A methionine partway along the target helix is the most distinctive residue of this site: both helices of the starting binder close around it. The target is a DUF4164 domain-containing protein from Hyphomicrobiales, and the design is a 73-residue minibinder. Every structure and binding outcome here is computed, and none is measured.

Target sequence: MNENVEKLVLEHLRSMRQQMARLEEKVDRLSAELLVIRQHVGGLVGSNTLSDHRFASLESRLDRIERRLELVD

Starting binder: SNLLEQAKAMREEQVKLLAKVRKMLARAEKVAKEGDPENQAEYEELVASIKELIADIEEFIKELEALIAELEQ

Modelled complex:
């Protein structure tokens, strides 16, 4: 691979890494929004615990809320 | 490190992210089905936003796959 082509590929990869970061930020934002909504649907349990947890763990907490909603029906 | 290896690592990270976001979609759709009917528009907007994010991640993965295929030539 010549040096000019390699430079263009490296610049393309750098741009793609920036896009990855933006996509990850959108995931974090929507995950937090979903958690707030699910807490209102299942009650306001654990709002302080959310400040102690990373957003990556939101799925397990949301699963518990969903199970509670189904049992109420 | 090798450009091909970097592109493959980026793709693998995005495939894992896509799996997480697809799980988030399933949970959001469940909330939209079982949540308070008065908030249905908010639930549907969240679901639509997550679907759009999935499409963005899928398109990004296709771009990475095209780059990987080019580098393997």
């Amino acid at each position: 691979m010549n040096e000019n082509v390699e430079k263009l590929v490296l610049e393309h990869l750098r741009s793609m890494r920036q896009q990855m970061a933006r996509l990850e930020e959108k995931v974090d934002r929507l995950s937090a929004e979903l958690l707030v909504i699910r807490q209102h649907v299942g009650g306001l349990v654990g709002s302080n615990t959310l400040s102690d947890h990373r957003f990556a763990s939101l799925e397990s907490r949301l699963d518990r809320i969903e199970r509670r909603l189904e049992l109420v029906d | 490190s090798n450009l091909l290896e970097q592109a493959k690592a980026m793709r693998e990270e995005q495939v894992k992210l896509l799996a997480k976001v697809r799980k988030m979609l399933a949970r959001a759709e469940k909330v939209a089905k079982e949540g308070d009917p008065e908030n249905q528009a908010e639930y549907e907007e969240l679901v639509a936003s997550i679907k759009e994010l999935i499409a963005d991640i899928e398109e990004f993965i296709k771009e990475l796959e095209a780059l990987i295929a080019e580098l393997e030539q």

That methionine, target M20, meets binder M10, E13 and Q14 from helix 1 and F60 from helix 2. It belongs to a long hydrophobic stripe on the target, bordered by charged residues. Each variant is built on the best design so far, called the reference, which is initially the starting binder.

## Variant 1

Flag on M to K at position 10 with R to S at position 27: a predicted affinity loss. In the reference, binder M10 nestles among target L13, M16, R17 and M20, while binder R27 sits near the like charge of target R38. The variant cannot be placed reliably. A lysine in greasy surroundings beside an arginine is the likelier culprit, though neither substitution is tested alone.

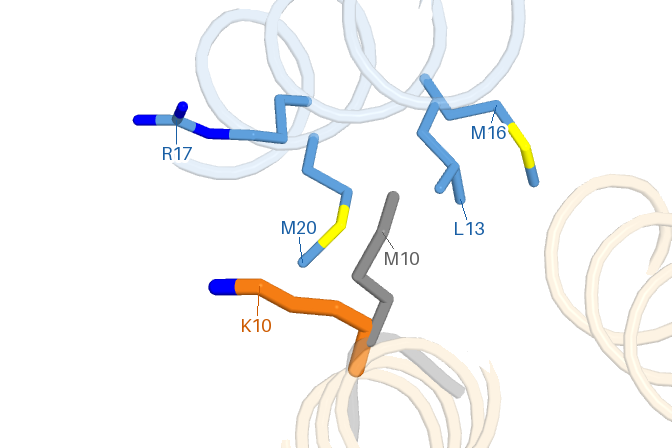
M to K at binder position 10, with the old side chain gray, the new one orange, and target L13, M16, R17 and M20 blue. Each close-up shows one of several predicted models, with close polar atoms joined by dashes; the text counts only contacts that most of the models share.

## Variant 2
-----
Exercise: Where a line of the data holds "design", show that line.

Output:
A methionine partway along the target helix is the most distinctive residue of this site: both helices of the starting binder close around it. The target is a DUF4164 domain-containing protein from Hyphomicrobiales, and the design is a 73-residue minibinder. Every structure and binding outcome here is computed, and none is measured.
That methionine, target M20, meets binder M10, E13 and Q14 from helix 1 and F60 from helix 2. It belongs to a long hydrophobic stripe on the target, bordered by charged residues. Each variant is built on the best design so far, called the reference, which is initially the starting binder.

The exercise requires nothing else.